(Stored dataset items)
+--

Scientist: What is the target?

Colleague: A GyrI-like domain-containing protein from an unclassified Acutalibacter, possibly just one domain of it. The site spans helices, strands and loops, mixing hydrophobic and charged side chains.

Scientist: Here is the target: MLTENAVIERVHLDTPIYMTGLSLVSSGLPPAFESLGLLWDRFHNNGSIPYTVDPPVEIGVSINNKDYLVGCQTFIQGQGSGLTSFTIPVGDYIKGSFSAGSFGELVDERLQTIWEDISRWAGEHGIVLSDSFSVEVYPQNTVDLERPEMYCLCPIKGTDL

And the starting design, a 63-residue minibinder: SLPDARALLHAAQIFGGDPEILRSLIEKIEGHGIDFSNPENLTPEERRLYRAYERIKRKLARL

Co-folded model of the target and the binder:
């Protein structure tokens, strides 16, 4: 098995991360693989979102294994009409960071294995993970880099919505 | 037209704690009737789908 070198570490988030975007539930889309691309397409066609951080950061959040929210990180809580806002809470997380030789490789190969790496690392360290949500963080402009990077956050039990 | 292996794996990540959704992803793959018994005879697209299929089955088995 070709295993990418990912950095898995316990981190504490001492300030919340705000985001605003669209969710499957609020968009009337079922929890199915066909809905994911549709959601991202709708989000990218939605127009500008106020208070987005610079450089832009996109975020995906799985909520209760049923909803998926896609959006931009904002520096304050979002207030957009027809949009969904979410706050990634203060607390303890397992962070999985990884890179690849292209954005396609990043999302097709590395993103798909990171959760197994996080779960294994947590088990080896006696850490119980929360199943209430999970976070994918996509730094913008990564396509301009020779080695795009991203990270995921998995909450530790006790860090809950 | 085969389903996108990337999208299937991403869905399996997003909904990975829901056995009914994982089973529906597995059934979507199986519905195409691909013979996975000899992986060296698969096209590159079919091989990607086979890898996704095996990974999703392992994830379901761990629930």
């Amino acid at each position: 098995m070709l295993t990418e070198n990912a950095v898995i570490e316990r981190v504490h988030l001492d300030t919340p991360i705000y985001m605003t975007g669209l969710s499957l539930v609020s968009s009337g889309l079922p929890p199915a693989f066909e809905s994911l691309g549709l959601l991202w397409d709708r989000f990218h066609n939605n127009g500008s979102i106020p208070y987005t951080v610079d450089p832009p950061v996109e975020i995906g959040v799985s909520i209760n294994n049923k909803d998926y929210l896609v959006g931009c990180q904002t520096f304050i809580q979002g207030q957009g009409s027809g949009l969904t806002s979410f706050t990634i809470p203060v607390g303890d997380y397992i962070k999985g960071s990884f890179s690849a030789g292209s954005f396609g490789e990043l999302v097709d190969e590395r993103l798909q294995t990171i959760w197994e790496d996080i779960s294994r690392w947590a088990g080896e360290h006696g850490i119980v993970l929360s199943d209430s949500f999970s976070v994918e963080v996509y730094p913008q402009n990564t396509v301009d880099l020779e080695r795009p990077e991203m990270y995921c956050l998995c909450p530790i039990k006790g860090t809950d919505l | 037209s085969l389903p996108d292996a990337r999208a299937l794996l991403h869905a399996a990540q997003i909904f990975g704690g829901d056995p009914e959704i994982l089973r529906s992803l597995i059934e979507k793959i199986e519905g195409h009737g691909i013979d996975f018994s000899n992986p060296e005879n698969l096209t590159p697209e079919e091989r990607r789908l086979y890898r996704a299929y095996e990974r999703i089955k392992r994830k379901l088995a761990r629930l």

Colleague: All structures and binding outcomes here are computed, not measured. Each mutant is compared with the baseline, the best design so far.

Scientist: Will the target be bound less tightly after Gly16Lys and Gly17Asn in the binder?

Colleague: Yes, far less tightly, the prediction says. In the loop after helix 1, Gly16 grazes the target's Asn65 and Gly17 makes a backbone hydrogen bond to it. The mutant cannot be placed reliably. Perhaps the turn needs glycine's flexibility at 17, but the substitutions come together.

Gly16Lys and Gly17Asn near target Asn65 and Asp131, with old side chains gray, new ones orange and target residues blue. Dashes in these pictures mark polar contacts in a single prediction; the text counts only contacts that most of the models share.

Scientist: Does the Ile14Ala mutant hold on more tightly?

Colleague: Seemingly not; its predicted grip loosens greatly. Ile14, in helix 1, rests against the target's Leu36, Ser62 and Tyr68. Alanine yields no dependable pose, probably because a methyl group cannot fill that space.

+--

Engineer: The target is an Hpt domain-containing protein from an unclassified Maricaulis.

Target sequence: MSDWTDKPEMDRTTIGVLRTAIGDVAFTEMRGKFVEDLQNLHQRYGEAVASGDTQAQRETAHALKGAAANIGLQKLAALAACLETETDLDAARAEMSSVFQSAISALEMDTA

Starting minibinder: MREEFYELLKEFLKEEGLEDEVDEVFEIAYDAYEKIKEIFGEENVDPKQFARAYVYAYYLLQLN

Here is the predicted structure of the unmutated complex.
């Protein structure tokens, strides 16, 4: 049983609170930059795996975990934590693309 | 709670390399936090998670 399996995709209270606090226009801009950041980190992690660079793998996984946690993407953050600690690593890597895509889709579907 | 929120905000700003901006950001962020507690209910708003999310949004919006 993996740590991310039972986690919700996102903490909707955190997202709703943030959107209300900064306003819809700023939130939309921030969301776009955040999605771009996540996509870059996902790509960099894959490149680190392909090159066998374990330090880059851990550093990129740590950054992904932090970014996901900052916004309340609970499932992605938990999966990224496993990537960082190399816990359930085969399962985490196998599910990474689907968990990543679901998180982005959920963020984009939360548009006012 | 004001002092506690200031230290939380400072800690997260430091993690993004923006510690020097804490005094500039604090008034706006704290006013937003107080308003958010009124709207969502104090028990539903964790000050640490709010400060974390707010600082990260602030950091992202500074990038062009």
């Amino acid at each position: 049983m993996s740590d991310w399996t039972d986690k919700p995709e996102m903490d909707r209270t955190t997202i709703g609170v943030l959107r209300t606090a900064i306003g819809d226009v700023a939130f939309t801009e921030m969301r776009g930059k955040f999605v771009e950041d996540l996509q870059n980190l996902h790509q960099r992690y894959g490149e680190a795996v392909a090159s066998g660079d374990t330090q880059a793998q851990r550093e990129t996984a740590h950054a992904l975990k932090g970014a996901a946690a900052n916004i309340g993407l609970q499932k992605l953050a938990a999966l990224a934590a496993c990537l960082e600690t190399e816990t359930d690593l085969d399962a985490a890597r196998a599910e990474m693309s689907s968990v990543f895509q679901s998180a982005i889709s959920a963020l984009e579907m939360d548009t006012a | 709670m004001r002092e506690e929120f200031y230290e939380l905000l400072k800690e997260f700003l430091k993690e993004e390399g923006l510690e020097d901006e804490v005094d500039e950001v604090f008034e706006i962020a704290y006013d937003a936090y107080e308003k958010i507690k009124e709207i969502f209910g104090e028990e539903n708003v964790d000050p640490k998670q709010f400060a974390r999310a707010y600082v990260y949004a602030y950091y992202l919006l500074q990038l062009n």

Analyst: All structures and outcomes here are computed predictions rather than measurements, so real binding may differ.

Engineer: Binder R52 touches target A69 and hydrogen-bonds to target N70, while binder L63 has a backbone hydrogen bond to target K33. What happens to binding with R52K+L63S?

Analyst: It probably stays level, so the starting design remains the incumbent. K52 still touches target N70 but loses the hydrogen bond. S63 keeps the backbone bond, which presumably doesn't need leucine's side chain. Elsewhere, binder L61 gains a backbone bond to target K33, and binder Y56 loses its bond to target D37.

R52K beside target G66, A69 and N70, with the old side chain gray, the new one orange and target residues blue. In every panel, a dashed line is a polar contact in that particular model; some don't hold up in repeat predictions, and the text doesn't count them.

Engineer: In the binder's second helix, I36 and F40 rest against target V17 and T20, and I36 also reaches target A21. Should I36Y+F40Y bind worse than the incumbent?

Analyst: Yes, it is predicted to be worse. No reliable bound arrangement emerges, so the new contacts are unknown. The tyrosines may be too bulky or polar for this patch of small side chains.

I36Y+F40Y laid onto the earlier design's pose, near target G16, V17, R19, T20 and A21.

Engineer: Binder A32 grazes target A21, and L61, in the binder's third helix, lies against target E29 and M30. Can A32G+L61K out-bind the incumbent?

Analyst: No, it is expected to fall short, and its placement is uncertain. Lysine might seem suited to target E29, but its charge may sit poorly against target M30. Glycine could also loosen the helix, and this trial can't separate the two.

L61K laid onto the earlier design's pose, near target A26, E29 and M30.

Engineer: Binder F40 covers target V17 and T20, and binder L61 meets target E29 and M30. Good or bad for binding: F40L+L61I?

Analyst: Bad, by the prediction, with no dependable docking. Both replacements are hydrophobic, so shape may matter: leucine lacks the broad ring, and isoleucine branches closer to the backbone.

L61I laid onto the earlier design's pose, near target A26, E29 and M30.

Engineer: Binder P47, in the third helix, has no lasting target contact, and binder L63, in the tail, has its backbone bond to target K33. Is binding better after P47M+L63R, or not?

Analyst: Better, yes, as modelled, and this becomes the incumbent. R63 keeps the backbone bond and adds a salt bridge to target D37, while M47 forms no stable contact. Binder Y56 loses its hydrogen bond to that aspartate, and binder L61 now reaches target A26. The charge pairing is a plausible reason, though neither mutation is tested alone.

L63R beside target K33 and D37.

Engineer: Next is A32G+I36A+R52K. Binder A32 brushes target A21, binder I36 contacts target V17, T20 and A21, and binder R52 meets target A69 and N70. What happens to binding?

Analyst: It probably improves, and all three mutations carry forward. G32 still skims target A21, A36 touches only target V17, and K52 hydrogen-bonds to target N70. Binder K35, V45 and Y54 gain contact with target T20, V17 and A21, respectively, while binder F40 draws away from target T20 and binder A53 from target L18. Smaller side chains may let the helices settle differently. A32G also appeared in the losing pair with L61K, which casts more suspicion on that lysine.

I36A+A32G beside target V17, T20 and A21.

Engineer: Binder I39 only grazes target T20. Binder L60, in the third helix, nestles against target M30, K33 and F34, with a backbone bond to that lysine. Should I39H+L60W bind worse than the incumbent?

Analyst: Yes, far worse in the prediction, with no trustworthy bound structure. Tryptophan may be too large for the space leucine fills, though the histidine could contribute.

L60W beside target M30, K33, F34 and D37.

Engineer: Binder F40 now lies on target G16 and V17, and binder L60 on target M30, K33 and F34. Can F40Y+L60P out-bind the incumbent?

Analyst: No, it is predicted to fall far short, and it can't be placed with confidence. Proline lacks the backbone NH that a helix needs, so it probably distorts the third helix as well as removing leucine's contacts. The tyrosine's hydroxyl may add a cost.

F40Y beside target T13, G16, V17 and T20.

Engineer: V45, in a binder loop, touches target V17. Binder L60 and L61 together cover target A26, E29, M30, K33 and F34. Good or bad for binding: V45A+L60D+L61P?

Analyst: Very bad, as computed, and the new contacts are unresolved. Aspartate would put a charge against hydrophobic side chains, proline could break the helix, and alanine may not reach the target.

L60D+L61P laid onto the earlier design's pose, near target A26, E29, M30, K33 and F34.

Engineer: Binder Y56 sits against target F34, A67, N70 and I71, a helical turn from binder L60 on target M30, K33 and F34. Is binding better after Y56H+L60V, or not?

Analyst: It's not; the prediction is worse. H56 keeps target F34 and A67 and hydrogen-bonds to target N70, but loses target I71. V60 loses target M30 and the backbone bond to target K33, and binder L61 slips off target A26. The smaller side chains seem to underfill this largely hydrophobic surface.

+--

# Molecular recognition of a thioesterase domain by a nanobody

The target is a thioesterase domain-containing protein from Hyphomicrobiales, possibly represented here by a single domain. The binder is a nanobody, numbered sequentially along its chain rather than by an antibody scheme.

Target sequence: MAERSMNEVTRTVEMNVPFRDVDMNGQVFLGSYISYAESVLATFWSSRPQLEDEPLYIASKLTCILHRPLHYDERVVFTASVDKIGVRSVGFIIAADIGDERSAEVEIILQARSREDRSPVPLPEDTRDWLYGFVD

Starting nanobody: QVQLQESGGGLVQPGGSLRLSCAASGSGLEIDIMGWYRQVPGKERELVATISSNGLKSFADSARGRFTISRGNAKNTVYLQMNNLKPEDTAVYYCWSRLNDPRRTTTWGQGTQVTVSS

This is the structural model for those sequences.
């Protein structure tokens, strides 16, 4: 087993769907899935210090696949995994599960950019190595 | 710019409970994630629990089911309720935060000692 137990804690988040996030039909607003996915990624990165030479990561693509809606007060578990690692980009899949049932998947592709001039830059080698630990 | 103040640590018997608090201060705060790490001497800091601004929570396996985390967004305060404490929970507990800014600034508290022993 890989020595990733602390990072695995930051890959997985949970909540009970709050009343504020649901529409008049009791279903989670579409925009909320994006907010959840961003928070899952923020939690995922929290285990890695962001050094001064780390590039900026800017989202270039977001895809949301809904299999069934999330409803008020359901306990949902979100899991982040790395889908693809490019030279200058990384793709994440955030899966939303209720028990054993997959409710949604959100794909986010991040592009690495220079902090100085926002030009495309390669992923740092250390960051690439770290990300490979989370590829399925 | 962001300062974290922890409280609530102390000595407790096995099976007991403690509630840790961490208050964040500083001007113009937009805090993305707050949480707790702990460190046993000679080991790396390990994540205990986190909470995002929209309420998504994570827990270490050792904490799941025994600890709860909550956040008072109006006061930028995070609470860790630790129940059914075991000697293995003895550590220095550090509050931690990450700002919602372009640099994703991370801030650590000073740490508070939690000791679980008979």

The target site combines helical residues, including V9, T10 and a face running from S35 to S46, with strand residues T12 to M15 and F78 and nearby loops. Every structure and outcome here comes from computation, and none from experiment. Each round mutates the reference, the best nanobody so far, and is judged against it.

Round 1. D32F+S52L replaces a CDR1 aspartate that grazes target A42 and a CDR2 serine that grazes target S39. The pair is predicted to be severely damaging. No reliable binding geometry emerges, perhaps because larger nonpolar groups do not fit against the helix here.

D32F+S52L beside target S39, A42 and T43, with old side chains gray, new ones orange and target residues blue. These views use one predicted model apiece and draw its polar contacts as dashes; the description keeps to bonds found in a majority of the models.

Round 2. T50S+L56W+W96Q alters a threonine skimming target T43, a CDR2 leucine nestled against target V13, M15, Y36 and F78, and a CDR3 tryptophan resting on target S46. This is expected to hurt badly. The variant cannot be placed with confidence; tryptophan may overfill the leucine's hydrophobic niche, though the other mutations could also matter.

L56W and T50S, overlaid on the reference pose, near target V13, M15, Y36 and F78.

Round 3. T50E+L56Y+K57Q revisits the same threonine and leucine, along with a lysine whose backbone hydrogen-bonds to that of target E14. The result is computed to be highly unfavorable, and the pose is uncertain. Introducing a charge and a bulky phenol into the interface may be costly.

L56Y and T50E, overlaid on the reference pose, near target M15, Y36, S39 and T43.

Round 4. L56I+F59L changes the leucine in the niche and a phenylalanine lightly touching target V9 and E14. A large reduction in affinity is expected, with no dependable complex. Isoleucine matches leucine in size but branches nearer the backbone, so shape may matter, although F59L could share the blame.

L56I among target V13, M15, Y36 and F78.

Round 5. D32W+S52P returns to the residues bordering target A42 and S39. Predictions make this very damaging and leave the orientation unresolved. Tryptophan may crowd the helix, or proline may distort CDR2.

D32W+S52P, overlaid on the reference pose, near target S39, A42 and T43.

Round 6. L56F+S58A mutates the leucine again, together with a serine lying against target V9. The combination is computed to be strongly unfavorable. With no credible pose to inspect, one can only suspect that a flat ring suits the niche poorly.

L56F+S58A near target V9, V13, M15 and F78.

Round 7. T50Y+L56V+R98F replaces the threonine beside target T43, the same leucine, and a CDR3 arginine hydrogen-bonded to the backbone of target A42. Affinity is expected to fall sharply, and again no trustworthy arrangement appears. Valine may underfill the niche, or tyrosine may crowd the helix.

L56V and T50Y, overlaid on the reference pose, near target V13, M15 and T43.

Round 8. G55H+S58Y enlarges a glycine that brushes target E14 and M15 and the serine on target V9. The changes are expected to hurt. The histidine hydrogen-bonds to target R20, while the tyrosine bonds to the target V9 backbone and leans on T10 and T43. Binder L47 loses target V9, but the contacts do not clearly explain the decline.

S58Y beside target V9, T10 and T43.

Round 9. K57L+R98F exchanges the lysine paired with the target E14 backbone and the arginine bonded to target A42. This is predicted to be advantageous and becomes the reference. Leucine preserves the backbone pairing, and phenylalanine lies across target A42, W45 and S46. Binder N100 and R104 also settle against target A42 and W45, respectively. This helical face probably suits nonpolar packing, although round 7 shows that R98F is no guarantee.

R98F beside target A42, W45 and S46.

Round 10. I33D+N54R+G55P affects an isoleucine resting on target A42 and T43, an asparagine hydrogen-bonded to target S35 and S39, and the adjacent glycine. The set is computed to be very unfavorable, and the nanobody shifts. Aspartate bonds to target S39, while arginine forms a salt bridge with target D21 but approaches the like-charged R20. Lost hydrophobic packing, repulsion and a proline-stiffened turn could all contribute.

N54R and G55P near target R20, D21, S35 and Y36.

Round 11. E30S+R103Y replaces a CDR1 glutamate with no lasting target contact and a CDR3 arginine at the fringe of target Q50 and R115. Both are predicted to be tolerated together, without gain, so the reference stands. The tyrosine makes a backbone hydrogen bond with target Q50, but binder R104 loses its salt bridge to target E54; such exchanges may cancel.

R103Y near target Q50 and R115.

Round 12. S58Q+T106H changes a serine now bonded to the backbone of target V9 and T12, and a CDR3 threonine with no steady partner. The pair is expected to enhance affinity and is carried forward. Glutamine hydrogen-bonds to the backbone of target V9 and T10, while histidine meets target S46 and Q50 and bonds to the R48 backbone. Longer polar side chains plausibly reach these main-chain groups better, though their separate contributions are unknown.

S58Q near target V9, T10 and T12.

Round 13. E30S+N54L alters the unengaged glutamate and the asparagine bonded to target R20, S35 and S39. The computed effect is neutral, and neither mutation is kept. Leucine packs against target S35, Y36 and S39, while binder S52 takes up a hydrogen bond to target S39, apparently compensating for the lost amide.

+--

• _TASK TO COMPLETE_: Above are some records; copy each line there that contains "unclassified".

• _WRITTEN RESPONSE_:
Colleague: A GyrI-like domain-containing protein from an unclassified Acutalibacter, possibly just one domain of it. The site spans helices, strands and loops, mixing hydrophobic and charged side chains.
Engineer: The target is an Hpt domain-containing protein from an unclassified Maricaulis.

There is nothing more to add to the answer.